Dalmia Bharat Sugar genehmigt Zuckerprojekt für 132 Millionen $ in Tansania
Dalmia Bharat Sugar hat sein erstes großes internationales Zuckerprojekt genehmigt: einen integrierten Betrieb in Tansania mit Investitionen von mehr als ₹1.100 Crore. Der indische Hersteller hält 51%, Symphony Global LLC übernimmt 49%.
Indischer Zuckerproduzent expandiert nach Tansania
Dalmia Bharat Sugar hat ein integriertes Zuckerprojekt in Tansania mit geplanten Investitionen von 132 Millionen $, entsprechend mehr als ₹1.100 Crore, genehmigt, berichtet Jagran. Es ist das erste große internationale Projekt des indischen Zuckerproduzenten und erweitert seine Fertigungsbasis über Indien hinaus.
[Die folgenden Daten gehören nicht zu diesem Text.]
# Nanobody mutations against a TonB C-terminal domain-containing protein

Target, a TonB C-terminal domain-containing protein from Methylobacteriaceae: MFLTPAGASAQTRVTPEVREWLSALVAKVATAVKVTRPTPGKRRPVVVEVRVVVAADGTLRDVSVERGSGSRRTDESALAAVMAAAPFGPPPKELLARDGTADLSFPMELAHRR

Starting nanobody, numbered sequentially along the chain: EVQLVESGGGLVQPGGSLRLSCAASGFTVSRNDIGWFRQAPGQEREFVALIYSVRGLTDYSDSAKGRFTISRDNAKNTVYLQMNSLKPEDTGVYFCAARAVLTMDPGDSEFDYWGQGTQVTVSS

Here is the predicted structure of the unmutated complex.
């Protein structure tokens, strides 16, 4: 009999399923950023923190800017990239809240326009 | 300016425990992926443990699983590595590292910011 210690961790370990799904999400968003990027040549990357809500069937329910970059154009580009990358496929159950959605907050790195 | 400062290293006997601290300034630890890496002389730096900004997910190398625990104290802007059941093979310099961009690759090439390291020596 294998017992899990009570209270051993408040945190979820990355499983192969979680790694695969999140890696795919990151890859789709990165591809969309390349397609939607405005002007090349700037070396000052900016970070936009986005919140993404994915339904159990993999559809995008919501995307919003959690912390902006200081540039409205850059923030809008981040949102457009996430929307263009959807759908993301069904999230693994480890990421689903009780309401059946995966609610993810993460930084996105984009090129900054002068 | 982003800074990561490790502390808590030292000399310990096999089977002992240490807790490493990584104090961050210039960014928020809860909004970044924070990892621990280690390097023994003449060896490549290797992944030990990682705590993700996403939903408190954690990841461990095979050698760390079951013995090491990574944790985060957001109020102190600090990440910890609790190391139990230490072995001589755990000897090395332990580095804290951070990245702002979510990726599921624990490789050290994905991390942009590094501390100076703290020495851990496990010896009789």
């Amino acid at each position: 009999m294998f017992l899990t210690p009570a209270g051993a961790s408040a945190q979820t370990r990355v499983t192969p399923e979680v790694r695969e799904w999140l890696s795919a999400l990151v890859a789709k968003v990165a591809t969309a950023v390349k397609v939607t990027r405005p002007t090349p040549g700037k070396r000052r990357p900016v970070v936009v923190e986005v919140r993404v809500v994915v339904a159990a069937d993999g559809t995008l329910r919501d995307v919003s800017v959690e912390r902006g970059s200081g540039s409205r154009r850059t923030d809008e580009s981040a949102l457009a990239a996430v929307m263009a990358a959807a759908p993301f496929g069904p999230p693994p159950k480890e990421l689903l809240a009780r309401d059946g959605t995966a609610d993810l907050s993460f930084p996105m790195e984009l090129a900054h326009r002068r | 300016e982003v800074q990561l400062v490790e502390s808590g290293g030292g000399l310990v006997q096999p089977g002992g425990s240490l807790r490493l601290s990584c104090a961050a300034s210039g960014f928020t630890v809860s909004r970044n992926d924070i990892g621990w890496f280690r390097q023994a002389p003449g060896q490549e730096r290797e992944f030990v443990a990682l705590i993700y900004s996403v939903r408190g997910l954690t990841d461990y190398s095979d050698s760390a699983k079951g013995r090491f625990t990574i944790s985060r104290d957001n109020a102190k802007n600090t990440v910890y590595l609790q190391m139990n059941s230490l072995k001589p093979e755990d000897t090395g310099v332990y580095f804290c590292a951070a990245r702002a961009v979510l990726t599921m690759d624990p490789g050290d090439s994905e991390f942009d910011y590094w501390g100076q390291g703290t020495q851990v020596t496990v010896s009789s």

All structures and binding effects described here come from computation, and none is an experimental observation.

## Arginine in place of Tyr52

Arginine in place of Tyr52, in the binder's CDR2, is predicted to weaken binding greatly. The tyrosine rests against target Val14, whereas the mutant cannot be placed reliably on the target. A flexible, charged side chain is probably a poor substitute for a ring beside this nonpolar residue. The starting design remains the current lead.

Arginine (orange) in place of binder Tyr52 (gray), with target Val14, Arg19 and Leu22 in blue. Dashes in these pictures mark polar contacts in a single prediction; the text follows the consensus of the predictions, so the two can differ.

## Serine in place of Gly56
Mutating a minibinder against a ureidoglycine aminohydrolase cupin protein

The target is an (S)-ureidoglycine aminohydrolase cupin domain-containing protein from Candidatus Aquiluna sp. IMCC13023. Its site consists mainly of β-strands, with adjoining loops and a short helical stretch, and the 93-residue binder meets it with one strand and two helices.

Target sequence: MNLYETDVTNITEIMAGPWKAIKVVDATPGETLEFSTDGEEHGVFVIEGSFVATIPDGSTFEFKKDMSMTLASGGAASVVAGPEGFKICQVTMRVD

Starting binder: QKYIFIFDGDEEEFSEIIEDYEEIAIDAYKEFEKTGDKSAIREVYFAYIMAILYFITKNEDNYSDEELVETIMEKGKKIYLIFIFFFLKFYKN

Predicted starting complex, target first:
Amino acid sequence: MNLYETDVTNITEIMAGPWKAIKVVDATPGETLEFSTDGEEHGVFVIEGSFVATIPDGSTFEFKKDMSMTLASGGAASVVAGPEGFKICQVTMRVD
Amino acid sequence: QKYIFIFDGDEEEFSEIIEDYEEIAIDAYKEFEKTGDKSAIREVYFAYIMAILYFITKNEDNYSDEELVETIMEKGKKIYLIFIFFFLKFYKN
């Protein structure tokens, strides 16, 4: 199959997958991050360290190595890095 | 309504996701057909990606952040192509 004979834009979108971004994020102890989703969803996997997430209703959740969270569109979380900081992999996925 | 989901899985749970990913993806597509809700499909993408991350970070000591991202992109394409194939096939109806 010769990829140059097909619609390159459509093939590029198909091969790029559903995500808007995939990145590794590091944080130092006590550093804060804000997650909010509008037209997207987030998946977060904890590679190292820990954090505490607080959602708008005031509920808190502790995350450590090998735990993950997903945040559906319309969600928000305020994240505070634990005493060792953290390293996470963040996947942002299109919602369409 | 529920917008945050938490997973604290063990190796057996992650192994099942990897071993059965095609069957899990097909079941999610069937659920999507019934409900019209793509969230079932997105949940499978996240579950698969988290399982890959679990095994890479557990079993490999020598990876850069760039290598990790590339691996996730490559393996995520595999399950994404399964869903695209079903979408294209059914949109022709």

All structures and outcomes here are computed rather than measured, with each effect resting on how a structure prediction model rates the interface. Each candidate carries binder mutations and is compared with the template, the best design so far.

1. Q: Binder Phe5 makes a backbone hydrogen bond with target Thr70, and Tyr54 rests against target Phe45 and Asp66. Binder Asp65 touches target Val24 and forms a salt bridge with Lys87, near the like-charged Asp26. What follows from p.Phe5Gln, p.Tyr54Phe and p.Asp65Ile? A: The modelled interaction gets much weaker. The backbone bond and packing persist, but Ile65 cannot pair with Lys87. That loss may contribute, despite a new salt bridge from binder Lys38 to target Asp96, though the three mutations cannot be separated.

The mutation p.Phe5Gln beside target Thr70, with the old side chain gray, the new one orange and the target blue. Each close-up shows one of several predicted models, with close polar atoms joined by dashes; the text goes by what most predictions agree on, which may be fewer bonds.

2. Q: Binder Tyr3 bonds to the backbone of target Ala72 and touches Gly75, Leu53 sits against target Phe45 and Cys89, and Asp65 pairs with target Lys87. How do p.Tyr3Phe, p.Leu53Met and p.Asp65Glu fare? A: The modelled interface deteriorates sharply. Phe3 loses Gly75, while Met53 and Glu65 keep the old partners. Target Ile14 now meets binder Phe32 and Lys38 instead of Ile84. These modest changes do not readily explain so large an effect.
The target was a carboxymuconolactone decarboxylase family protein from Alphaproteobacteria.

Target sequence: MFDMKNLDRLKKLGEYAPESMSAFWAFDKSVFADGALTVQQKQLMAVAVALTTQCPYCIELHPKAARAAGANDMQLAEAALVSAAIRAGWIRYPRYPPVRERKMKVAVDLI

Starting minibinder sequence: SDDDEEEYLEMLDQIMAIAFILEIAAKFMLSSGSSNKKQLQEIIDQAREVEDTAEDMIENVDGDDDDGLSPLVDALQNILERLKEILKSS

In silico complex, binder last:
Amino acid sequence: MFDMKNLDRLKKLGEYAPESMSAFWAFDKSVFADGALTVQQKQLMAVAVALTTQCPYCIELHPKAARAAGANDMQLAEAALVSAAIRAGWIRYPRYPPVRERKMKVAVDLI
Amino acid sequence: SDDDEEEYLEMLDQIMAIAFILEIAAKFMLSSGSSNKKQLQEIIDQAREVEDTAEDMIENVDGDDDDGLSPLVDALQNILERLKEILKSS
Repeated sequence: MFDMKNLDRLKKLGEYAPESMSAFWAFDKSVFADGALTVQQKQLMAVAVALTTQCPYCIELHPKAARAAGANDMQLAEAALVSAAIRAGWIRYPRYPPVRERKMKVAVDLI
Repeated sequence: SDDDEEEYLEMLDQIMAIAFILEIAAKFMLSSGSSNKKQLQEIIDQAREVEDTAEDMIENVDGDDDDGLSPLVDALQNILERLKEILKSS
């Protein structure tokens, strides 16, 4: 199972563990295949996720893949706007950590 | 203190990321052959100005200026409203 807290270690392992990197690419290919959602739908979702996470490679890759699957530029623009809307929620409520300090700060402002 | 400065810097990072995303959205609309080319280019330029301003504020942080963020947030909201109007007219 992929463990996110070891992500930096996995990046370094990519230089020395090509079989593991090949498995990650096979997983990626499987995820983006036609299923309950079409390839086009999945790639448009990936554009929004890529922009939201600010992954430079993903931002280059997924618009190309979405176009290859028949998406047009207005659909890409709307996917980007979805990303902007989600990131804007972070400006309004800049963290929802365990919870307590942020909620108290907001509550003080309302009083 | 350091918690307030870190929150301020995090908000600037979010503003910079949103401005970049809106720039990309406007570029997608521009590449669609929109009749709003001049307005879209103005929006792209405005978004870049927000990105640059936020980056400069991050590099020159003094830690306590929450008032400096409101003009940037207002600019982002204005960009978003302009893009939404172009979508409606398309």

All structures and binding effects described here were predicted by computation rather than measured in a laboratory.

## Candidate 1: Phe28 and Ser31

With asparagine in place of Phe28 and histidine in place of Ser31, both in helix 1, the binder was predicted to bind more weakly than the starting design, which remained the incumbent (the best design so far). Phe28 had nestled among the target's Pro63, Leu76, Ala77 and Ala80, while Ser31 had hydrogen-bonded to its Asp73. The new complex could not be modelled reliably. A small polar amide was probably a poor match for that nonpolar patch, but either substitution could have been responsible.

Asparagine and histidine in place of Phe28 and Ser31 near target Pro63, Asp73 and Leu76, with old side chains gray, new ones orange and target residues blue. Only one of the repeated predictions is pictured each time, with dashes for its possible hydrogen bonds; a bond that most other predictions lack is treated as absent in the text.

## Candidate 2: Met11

Das Projekt erstreckt sich über 10.000 Hektar in Tansania. Umgesetzt wird es durch Eagle Agrotech Tanzania Ltd, eine Tochtergesellschaft von Eagle Agrotech Holdings Ltd. Landwirtschaftliche Flächen, Zuckerproduktion und die gemeinsame Projektgesellschaft bilden den Kern der Auslandsexpansion von Dalmia Bharat Sugar.
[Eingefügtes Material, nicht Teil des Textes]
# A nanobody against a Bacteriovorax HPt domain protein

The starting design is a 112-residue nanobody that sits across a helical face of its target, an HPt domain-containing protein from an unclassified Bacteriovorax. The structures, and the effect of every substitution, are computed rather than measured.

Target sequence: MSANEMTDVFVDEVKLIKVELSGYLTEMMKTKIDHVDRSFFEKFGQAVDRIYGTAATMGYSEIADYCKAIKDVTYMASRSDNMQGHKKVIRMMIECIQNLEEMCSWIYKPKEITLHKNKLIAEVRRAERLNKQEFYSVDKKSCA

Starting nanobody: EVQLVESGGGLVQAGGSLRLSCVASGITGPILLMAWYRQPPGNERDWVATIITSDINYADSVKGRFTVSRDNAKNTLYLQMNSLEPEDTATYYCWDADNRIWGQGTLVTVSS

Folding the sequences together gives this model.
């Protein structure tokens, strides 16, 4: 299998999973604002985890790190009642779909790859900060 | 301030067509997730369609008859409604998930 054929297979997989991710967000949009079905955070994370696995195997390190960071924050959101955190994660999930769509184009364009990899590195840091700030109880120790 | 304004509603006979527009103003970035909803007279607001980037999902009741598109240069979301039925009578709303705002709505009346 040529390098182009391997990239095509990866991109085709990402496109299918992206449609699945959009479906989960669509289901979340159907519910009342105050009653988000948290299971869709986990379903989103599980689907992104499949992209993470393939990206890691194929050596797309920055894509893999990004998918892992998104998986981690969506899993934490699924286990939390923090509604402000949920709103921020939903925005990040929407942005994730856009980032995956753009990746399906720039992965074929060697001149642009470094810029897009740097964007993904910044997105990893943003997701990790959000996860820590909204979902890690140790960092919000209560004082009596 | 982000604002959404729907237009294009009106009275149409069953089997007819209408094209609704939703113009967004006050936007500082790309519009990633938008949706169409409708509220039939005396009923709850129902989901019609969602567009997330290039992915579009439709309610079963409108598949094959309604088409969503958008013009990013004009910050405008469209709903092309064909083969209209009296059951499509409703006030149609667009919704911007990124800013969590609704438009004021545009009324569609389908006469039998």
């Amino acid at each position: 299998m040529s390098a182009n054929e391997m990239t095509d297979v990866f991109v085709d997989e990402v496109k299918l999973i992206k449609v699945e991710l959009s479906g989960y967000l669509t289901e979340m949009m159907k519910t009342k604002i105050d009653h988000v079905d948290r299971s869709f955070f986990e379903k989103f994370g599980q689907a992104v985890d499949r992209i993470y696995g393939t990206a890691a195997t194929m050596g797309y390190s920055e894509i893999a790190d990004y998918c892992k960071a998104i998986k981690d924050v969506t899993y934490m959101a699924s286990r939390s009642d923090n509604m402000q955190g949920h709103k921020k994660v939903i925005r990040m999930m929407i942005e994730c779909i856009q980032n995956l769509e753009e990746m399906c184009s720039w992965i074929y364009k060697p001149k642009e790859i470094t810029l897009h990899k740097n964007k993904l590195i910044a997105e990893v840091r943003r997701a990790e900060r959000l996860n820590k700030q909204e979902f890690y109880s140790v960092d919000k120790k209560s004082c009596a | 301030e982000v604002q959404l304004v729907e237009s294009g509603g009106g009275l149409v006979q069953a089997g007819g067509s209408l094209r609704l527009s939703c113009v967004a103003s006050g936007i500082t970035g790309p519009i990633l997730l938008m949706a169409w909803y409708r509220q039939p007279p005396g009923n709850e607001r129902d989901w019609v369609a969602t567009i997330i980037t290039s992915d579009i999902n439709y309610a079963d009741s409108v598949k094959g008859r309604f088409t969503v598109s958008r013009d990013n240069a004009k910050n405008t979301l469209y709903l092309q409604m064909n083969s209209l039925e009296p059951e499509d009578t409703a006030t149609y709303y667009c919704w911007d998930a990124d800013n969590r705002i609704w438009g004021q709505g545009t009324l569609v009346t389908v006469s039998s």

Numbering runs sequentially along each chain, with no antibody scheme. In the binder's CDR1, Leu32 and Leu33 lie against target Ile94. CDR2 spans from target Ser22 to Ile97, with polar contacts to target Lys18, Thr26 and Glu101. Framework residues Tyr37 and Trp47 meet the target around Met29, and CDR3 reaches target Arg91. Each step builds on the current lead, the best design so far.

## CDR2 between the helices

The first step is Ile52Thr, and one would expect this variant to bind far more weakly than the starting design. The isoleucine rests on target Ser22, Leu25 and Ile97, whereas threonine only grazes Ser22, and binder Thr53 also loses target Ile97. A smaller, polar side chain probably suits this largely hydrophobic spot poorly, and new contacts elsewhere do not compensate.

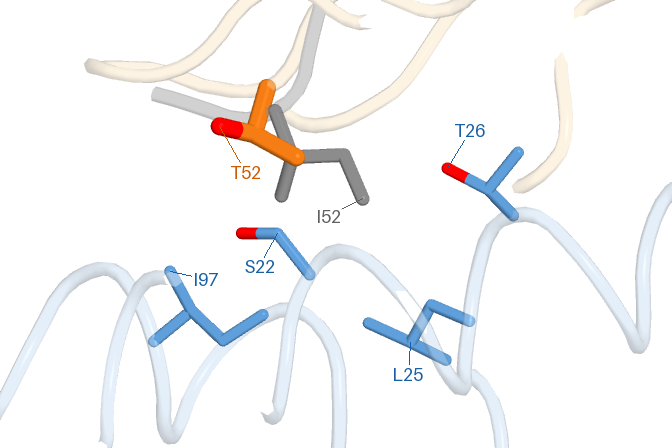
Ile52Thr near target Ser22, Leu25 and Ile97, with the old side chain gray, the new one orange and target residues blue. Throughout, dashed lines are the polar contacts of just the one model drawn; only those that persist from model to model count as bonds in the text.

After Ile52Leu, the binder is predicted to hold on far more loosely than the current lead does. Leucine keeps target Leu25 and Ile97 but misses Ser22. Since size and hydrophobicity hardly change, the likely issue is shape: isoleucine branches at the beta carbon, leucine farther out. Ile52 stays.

Dalmia Bharat Sugar zählt zu den großen Zuckerproduzenten Indiens. Das Vorhaben verschafft dem Unternehmen einen Produktionsstandort in Afrika, statt ausschließlich auf Kapazitäten in Indien zu setzen. Für Zuckerhändler und industrielle Abnehmer könnte langfristig eine zusätzliche Bezugsquelle entstehen. Angaben zu Produktionskapazität, Bauzeitplan und erwartetem Exportvolumen fehlen jedoch.
Dalmia Bharat Sugar übernimmt die Kontrolle
Dalmia Bharat Sugar wird 51% an Eagle Agrotech Tanzania Ltd halten. Die übrigen 49% übernimmt Symphony Global LLC, die Investmentgesellschaft des emiratischen Unternehmers Mohammed Ali Rashid Alabbar. Damit behält Dalmia Bharat Sugar die Kontrolle, während ein bedeutender Partner aus Dubai beteiligt ist.
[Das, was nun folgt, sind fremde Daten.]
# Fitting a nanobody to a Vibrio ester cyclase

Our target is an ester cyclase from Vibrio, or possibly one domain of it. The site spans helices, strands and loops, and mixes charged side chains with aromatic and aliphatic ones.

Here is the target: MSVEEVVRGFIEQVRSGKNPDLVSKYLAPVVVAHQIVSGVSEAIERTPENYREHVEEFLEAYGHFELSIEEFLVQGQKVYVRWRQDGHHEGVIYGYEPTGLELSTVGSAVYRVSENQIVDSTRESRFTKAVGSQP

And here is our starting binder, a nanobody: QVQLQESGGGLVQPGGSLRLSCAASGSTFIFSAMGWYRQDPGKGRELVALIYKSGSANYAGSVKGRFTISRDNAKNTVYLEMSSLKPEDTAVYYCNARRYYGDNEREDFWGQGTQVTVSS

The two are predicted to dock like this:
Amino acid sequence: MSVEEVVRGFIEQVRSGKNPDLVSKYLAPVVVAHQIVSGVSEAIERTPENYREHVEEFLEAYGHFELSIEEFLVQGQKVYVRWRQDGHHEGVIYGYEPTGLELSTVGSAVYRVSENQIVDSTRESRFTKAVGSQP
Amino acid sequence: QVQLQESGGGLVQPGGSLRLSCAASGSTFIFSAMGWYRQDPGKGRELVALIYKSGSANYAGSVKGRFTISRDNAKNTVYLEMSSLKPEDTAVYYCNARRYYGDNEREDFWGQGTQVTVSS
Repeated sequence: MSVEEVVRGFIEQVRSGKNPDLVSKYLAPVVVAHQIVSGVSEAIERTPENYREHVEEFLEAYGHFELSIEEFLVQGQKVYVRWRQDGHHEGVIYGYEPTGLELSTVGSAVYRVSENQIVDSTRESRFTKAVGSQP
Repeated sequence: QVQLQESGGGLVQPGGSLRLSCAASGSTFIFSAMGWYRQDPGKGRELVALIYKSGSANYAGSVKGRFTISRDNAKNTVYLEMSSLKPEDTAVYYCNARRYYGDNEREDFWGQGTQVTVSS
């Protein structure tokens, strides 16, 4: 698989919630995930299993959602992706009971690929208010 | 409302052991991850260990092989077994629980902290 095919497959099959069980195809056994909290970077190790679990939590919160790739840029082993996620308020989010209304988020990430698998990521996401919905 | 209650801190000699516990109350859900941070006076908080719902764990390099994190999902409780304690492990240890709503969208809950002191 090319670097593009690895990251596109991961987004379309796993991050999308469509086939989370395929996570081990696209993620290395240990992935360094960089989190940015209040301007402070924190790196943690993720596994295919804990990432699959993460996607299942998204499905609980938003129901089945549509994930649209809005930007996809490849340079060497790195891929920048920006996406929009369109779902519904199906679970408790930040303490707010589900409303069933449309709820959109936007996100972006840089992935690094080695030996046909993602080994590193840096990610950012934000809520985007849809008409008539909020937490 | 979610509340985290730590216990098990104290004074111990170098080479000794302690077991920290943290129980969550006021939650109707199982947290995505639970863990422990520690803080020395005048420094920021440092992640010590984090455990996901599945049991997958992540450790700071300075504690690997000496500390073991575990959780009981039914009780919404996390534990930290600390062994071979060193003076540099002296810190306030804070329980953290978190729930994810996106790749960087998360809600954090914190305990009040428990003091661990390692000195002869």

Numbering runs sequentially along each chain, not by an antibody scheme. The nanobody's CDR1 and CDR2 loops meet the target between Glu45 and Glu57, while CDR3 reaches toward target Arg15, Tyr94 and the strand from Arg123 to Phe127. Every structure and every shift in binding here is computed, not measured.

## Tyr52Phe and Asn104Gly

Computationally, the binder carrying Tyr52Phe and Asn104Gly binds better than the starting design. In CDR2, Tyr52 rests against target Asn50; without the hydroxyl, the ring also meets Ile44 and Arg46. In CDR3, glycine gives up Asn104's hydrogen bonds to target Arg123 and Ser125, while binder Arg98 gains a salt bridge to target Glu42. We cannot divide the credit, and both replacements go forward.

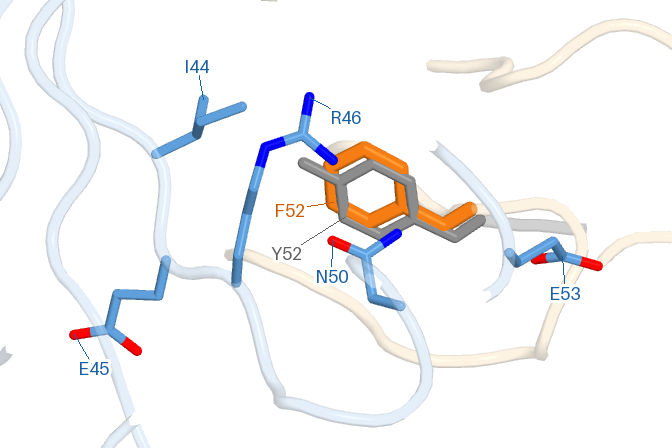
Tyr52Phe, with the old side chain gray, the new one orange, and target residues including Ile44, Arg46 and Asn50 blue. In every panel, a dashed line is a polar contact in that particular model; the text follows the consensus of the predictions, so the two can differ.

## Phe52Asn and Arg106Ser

Das Unternehmen legte die Investition in einer Börsenmitteilung offen, so Jagran. Das Projekt verbindet indische Erfahrung in der Zuckerindustrie mit Kapital aus den VAE und einem physischen Standort in Tansania. Damit sind drei wirtschaftlich relevante Märkte beteiligt: Indien als Heimat des kontrollierenden Produzenten, die VAE als Basis des Partners und Tansania als Standort für Anbau und Verarbeitung.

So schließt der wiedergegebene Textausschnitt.